Code for Miami is inviting the public to a lecture series about how to engage in local politics. The Miami Civic Series is scheduled to start Monday, July 24 at the Cambridge Innovation Center — a launch pad for some of the Miami’s most promising startups.
The series will tackle topics such as the creation of laws, ways that citizens can interact with elected officials, Miami’s founding, history and constitution.
Anyone who wishes to improve Miami is welcome to attend and mingle with members of the Code for Miami team, many of whom call themselves “civic hackers.”
What exactly is a civic hacker and what does a civic hacker do? Civic hackers are designers, developers, data scientists, urbanists and community organizers who contribute their talents toward improving the way the community interacts with local government by advocating for open data and using it to create apps and shared resources.

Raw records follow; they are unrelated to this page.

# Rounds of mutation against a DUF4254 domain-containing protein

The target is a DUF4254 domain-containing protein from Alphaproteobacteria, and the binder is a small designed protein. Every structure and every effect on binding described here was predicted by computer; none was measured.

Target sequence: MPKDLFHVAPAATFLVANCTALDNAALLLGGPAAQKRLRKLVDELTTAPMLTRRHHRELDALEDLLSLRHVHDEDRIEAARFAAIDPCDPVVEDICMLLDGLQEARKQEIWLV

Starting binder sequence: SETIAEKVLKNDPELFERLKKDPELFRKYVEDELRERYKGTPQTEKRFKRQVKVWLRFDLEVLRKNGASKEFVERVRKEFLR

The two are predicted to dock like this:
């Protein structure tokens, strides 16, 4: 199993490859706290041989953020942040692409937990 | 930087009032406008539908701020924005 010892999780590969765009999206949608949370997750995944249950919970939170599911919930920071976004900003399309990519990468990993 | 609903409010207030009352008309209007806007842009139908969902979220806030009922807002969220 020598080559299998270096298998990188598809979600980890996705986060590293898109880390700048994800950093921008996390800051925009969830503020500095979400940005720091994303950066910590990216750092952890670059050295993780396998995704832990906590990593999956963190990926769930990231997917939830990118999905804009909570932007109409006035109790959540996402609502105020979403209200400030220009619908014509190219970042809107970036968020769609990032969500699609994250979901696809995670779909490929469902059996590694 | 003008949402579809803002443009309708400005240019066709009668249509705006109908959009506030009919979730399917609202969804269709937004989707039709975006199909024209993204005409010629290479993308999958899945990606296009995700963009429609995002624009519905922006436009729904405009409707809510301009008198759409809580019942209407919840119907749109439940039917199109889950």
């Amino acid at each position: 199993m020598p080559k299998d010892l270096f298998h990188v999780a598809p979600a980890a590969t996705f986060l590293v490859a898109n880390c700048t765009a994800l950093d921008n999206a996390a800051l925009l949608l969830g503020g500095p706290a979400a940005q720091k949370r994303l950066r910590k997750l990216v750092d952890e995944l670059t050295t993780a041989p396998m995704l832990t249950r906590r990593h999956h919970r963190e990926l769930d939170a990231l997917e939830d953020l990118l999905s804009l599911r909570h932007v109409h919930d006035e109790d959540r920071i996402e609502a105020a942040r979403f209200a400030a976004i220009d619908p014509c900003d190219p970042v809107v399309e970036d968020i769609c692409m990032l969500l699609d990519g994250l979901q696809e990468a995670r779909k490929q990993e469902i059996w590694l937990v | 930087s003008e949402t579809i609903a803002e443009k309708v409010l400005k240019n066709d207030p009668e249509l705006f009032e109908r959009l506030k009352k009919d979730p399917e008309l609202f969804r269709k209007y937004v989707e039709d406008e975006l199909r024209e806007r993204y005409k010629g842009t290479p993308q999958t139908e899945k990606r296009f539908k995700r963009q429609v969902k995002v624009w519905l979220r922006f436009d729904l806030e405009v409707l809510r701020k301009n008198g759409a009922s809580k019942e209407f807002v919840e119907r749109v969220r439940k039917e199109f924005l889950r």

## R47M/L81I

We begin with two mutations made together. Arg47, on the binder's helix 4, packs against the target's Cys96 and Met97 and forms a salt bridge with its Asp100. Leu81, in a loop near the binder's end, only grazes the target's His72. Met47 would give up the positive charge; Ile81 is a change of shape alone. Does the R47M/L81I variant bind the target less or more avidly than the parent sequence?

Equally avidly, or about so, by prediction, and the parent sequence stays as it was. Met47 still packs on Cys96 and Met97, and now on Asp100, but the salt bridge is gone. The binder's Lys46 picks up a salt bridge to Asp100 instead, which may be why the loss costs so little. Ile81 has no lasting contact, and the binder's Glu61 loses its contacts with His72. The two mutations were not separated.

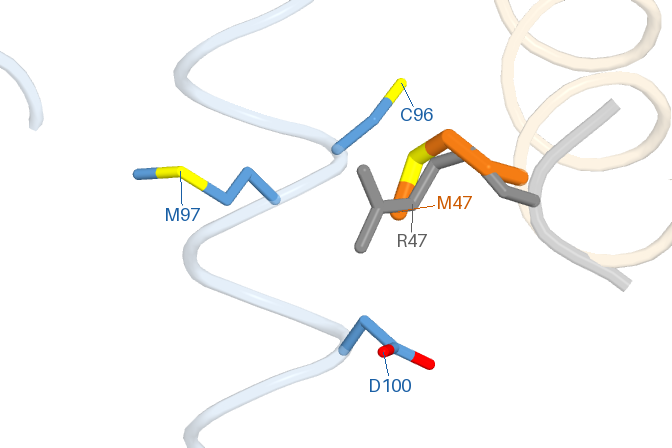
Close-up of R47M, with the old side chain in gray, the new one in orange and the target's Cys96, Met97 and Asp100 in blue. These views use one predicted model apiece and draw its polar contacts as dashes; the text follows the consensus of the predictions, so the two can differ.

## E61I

Event organizer Danielle Ungermann acknowledges that the term “hacker” is often perceived as someone who is looking to do harm.
Code for Miami seeks to do the opposite. With projects such as the Miami Graph, which is a visual representation of Miami-Dade County’s 100-page budget, Code for Miami is constantly trying to bridge the gap between local governments and the people they serve.
“You’re seeing a need and filling it,” Ungermann said. “Hack is just to alter something. Civic is doing it for the greater good.”
To continue to make improvements, Ungermann felt it was important to ensure that the Code for Miami team had a wealth of knowledge. So she made her own hack: The Miami Civic Series. Her hope is that it will inspire civic engagement, even for those who have no computer skills.
“The civic series is an answer not only to Code for Miami but to the larger public in general for people who want to make a difference (by) informing citizens and making them stronger stakeholders in their community,” Ungermann said.
The Miami Civic Series will open with a talk by guest speaker Maggie Fernandez, a former member of Miami-Dade County government and president of a socially-conscious consulting group called Sustainable Miami.
The six-part series will lead up to National Day of Civic Hacking on Sept. 23. Last year, groups across the United States teamed up with Code for America to create mobile apps that improve the application process for food stamps, affordable housing, victim compensation and business licenses. Code for America is a national network alliance of community organizers, developers, and designers putting tech to work in service of local communities.
This year National Day of Civic Hacking will bring new challenges. But Ungermann thinks the Miami Civic Series will create a community ready to put its new knowledge to the test.
“It’s our hope that with this series and National Day of Civic Hacking that we can activate attendees to inspire those around them to come up with social good solutions to community problems,” Ungermann said. “Anyone can be a part of change. Anyone can make a difference.”